Here’s what’s been going on since I quit.
The day I told my boss I was leaving, I booked a train out to Guangxi for the morning after my last day in the office. My best friend recently moved there with her husband, and couldn’t stop singing praises for rural living (keep in mind that rural living in China can mean living in a town with a population of 250k+). There was no turning back now.
A week later, I celebrated my departure from the company with my entire department at a Brazilian BBQ (Latina) in Shenzhen.
It was a bittersweet farewell, everyone was happy that I was starting a new adventure but it was also hard to say goodbye to everyone after such a long time working with them. After everyone got their fill of food, I left them to continue the party and returned back to my house to finish packing as I had a train to catch at 9:30 the next morning.
I was feeling a bit nervous up until my last day, but as soon as I woke up on Saturday, I was more than ready to begin adventuring again. It’s funny how you can literally be living in a completely different country and forget to appreciate and experience what’s around you. I’m not saying you have to quit your job to do that, but in my case it was just the push I needed.
I had to switch trains in Guangzhou (if you ever do this remember to give yourself plenty of time to wait for an elevator if you have heavy luggage… the escalators always go down), so I grabbed a coffee and a bagel from Starbucks to tide me over until I arrived. The train to Guangzhou is only about 30 minutes, but my connecting train was another 3 hours plus there is a 30-45 minute bus ride from the station into town. The train ride to Guangxi province was very pleasant with some absolutely gorgeous views.
Once I arrived at the station I realised there weren’t any escalators or elevators. This is the point where I regretted packing quite so many things (to be fair I’m staying for a number of weeks so I did pack light for the amount of time), but fortunately my bag wasn’t so heavy that I couldn’t manage the stairs one flight at a time.

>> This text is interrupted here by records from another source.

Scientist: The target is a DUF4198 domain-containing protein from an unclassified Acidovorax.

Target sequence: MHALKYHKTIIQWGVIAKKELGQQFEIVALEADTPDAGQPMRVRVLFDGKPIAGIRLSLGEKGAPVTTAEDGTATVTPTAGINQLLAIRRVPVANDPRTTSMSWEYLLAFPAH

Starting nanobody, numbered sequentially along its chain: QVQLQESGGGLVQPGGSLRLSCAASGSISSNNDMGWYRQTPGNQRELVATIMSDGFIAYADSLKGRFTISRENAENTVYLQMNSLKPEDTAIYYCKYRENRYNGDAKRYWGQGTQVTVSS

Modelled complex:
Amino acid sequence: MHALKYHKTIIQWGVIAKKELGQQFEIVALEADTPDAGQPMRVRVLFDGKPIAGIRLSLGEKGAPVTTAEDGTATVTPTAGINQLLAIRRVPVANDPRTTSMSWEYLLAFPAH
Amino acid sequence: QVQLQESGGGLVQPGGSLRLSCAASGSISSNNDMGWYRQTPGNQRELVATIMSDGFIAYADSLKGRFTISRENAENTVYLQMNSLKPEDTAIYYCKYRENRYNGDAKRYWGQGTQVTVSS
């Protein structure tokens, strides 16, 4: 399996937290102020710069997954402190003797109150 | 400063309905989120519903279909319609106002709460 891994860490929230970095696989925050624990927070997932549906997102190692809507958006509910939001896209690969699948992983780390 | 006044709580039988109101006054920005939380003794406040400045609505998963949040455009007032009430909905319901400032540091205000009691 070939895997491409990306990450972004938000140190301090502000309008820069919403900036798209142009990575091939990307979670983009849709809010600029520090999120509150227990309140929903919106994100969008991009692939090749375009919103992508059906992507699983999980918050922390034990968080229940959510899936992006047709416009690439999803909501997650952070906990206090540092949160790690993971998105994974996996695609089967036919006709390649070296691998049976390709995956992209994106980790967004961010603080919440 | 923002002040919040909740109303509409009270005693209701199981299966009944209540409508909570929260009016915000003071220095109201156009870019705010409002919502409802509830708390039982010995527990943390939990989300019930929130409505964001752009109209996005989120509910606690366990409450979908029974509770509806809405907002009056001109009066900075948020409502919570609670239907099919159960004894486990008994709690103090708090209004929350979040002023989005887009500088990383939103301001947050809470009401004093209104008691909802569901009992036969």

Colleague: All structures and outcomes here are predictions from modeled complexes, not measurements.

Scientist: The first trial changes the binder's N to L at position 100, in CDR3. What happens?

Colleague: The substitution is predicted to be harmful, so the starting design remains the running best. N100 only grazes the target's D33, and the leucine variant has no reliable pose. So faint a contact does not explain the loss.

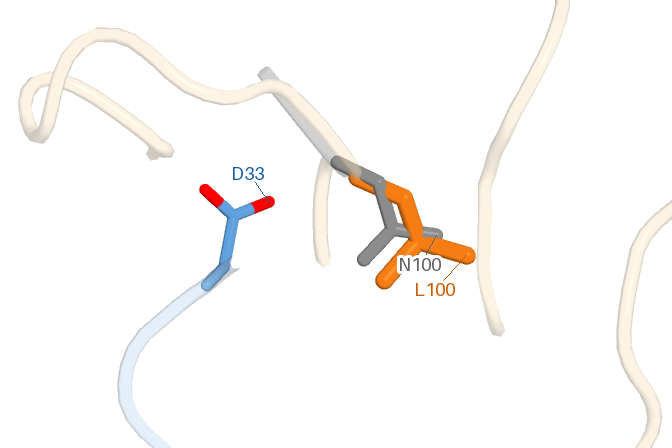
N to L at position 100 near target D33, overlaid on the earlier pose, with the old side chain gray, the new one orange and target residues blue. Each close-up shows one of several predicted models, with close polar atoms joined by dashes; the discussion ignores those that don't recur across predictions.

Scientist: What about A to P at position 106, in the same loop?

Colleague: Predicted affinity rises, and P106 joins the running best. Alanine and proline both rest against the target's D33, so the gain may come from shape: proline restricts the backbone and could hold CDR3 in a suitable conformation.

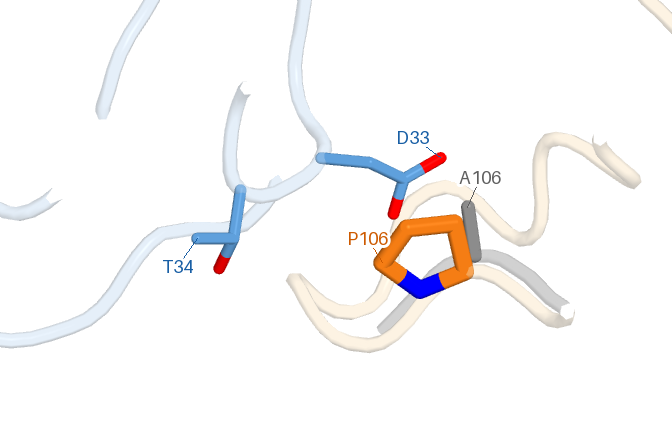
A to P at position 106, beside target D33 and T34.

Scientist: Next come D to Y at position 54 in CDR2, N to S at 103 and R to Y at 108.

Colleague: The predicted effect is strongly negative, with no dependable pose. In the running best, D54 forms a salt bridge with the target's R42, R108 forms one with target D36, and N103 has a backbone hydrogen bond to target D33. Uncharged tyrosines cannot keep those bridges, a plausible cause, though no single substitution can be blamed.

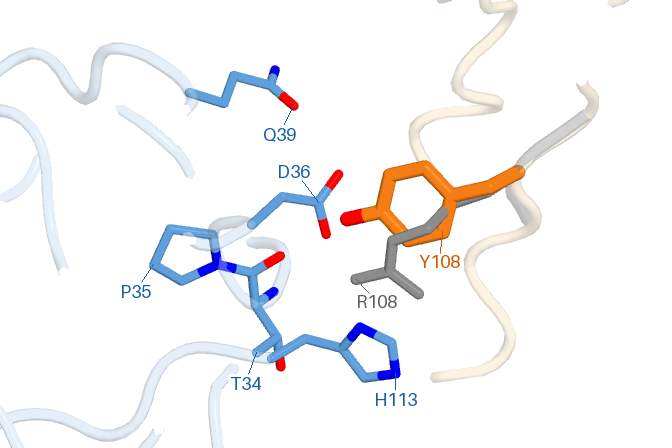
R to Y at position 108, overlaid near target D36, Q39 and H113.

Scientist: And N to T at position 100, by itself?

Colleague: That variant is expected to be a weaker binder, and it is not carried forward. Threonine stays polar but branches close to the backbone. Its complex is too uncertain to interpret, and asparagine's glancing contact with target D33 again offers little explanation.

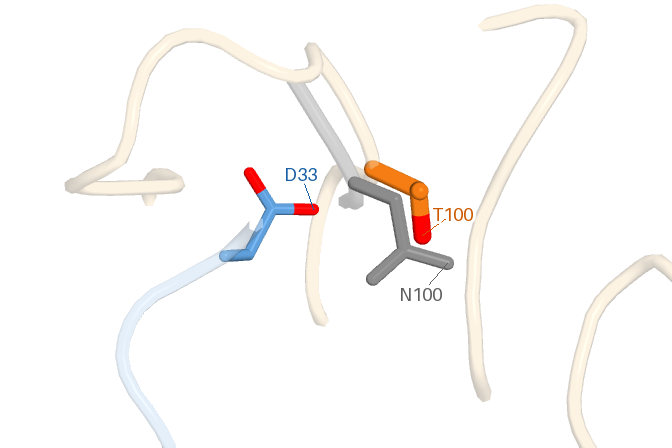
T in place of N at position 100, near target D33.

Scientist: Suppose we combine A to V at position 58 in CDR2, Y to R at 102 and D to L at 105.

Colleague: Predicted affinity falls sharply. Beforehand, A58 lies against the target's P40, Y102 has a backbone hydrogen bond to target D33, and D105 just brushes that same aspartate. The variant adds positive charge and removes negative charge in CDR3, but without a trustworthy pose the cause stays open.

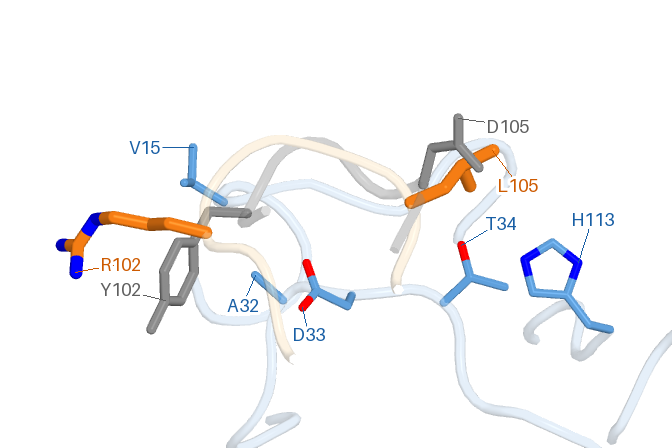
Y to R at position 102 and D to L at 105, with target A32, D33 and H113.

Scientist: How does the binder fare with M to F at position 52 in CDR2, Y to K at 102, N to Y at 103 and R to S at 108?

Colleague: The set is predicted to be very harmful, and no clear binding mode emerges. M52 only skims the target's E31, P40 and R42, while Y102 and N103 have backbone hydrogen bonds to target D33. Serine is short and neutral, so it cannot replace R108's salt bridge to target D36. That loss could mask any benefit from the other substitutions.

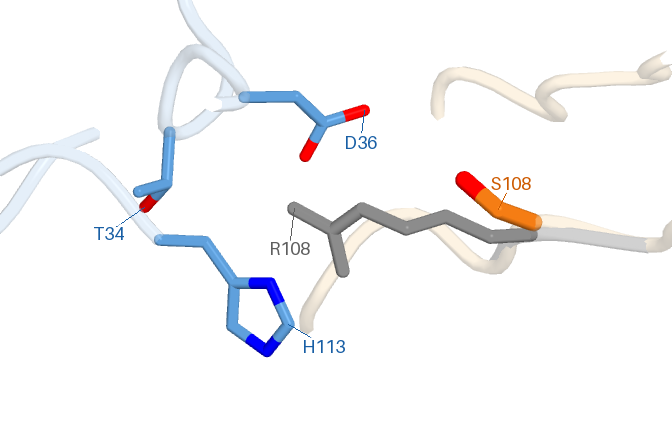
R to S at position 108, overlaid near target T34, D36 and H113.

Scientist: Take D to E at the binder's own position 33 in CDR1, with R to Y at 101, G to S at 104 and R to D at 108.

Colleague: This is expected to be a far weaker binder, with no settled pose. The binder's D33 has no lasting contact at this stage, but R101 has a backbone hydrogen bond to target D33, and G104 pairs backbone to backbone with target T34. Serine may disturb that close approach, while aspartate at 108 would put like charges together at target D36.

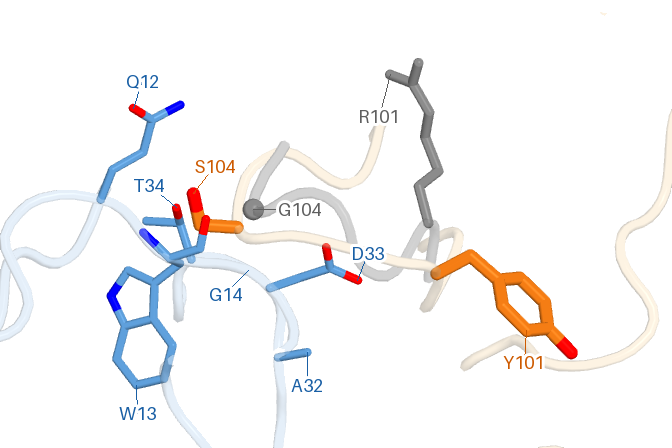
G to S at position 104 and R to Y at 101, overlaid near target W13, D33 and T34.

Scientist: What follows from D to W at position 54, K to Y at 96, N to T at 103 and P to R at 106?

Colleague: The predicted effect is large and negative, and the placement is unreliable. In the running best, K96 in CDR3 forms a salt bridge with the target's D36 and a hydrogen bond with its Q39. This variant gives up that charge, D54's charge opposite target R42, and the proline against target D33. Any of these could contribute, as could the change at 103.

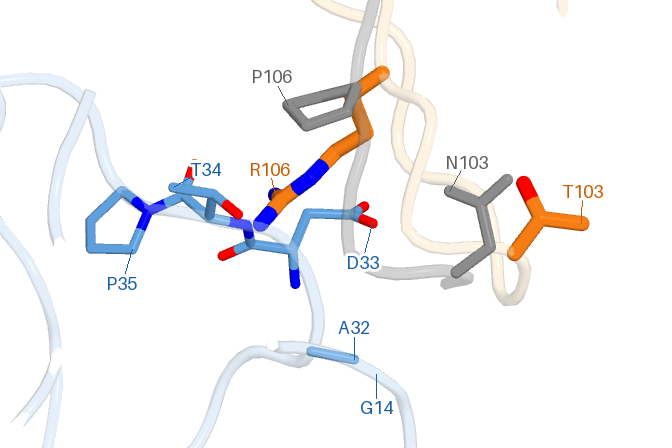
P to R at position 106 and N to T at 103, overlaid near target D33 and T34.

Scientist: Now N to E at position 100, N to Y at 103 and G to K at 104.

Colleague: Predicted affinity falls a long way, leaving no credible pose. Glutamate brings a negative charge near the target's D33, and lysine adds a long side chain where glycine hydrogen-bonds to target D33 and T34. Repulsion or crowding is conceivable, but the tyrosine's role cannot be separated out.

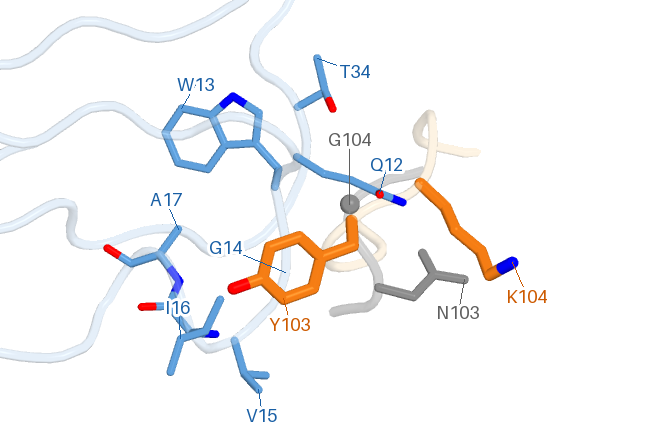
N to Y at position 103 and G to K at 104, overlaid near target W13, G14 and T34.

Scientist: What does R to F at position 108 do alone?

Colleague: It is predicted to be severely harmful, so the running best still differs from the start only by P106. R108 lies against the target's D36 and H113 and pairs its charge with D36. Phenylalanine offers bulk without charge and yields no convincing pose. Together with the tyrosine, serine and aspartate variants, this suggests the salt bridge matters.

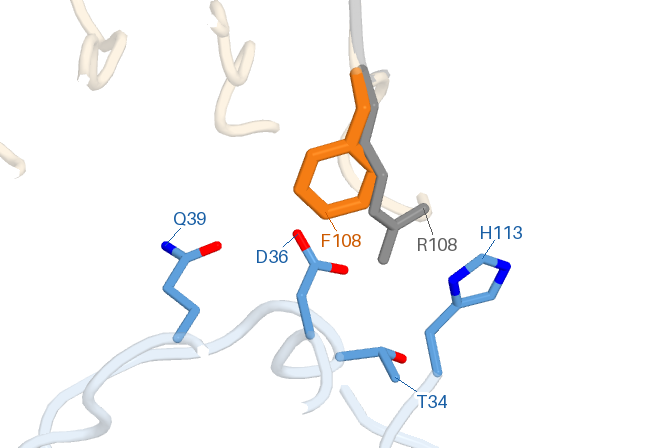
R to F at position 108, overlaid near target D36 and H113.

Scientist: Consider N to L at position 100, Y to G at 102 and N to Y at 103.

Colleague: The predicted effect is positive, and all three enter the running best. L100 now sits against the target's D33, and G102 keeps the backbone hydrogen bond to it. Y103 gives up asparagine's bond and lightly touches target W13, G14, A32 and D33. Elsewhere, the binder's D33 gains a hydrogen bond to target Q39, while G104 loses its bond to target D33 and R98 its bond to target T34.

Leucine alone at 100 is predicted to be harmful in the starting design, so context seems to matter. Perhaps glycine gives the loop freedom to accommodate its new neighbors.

Once I finally got out of the station, I snagged a bus ticket into town for 20 RMB (about 3 dollars). Since the bus waits to leave until it’s mostly full, it was a good 20-25 minutes before we left but the Chinese lady in front of me made sure to let all the staff know over and over that she was dying from hunger for a good 10 minutes of that time. I’m not sure that did anything to speed up the process, but I found the tactic pretty funny.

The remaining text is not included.